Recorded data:

● ● ● ●

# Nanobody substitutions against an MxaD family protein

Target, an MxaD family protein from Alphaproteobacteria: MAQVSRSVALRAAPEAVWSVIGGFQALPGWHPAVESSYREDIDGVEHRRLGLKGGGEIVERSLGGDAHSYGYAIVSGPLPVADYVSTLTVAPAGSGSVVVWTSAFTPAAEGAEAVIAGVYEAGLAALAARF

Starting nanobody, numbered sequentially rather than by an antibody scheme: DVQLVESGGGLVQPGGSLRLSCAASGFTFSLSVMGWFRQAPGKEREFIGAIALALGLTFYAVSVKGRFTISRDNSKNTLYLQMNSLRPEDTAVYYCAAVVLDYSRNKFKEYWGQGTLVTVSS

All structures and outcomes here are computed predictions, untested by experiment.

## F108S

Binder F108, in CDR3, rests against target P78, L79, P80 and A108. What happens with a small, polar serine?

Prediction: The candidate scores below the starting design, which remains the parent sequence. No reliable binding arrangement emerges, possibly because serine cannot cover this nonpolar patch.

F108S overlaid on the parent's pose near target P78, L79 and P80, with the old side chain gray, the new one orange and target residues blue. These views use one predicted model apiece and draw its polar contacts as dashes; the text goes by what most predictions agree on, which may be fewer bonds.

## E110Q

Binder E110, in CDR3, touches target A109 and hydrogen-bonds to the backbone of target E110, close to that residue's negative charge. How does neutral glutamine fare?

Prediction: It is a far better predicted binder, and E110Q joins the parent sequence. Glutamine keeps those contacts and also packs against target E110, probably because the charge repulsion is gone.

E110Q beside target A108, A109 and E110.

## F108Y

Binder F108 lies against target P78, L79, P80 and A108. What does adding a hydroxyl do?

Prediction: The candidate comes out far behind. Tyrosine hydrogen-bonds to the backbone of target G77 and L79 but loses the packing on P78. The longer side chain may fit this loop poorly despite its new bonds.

● ● ● ●

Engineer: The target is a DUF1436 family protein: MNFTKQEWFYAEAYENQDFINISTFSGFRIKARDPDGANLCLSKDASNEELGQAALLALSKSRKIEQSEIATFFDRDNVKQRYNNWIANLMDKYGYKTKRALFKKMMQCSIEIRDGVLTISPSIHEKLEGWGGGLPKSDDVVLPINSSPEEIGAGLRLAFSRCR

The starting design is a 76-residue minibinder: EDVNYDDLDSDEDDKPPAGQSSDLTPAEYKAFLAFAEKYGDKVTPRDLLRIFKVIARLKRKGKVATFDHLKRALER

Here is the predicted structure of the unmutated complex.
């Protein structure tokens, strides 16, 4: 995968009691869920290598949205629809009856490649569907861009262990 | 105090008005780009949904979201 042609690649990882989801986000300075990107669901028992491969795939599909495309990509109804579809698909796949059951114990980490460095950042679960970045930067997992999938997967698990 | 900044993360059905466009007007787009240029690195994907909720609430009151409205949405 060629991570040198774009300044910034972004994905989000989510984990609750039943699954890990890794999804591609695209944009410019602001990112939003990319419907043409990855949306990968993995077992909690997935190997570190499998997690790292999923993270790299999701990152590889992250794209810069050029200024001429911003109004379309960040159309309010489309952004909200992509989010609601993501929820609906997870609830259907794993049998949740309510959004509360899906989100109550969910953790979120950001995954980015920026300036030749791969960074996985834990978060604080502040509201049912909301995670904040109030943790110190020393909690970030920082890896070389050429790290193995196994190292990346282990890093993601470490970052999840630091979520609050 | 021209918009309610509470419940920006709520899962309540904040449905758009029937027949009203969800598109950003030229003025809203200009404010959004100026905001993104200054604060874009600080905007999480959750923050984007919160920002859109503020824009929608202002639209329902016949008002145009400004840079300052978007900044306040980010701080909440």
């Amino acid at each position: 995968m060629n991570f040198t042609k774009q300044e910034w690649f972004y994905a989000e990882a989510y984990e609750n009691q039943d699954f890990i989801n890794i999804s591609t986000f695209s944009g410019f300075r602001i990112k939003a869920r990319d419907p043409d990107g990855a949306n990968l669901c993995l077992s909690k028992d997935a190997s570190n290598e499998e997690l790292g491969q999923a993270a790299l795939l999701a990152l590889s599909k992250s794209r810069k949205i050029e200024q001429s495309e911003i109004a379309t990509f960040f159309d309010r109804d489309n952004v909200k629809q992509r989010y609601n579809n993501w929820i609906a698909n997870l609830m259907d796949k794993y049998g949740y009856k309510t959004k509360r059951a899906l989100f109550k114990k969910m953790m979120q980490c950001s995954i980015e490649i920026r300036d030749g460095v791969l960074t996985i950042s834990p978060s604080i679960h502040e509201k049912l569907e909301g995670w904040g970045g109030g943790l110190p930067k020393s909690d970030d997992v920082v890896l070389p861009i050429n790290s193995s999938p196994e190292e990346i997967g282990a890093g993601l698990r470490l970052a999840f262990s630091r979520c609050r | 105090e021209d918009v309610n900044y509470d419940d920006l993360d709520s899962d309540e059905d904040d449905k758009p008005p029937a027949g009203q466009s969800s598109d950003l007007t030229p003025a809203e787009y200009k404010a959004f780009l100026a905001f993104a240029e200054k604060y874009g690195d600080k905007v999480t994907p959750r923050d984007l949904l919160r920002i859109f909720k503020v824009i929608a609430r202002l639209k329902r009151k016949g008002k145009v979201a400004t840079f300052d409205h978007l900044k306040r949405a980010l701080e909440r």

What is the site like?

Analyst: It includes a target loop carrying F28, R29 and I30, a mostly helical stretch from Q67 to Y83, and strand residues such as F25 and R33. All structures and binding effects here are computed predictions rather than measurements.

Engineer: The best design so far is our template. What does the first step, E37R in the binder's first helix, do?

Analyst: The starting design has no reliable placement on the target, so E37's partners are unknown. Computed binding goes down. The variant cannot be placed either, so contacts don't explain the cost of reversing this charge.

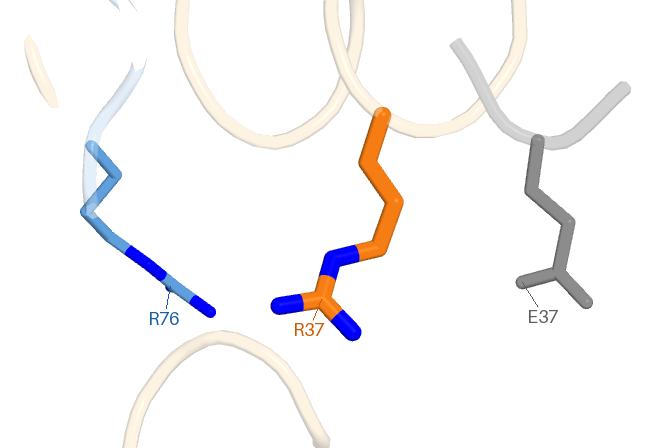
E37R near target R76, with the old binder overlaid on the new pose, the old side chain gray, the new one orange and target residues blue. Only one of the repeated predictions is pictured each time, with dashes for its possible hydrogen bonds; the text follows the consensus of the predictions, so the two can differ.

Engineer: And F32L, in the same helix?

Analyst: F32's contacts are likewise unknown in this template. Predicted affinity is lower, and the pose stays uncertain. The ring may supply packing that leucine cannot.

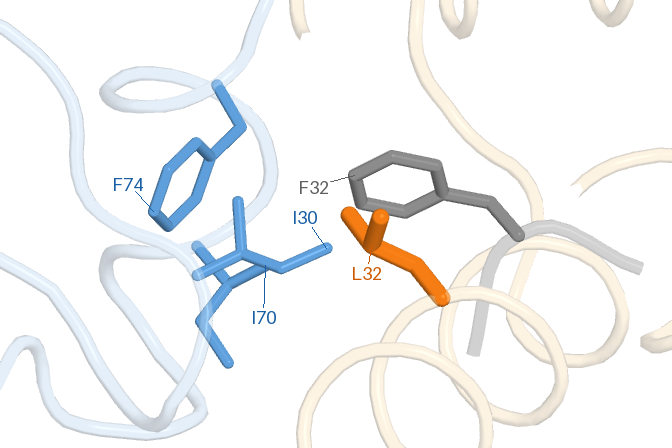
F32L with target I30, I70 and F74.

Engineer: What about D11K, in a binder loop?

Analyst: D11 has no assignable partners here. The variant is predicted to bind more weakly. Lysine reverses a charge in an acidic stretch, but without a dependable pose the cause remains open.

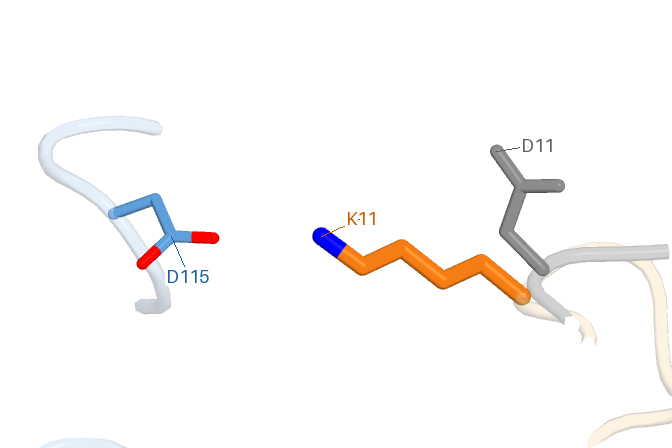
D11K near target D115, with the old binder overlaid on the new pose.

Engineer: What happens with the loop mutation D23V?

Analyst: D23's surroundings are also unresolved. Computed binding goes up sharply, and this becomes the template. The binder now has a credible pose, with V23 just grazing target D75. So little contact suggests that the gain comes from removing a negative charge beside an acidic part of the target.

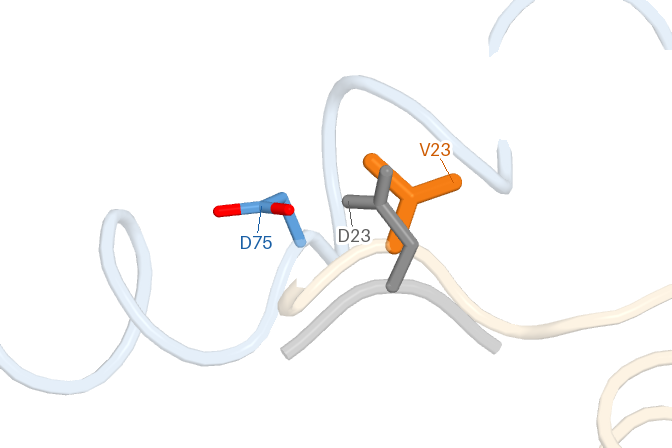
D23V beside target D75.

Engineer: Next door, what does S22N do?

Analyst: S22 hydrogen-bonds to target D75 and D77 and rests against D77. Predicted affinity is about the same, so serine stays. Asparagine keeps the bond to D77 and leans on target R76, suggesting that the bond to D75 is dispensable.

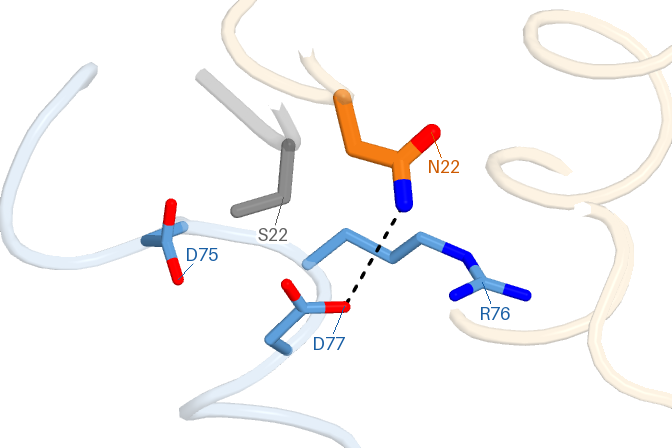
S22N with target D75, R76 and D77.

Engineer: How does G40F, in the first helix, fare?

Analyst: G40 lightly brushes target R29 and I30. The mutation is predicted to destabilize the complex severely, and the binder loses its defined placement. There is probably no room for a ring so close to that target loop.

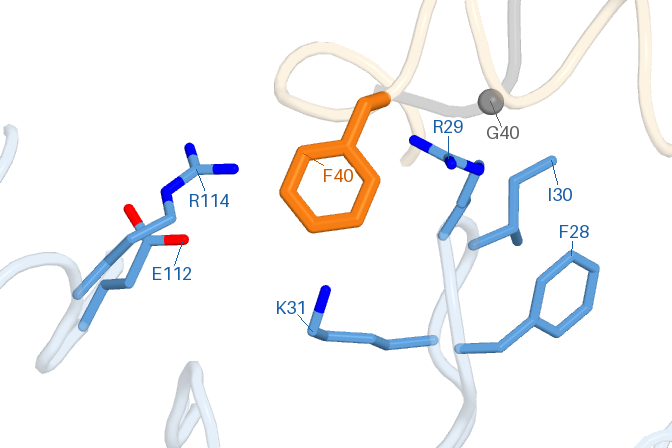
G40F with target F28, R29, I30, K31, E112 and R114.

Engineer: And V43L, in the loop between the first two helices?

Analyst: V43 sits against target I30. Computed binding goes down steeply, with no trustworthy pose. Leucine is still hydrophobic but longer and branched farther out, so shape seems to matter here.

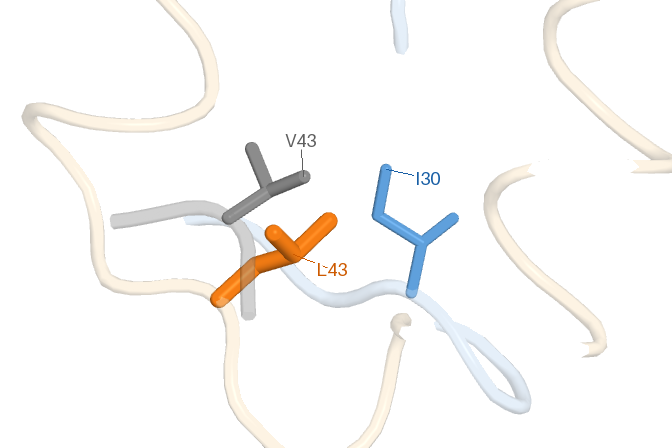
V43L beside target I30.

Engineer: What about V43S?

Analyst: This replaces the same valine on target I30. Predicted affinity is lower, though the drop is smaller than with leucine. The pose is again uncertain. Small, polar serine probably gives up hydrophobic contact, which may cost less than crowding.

● ● ● ●

** WHAT YOU NEED TO DO **
An answer is complete only when it holds every line above containing the string "backbone".

** EXERCISE OUTPUT **
Binder E110, in CDR3, touches target A109 and hydrogen-bonds to the backbone of target E110, close to that residue's negative charge. How does neutral glutamine fare?
Prediction: The candidate comes out far behind. Tyrosine hydrogen-bonds to the backbone of target G77 and L79 but loses the packing on P78. The longer side chain may fit this loop poorly despite its new bonds.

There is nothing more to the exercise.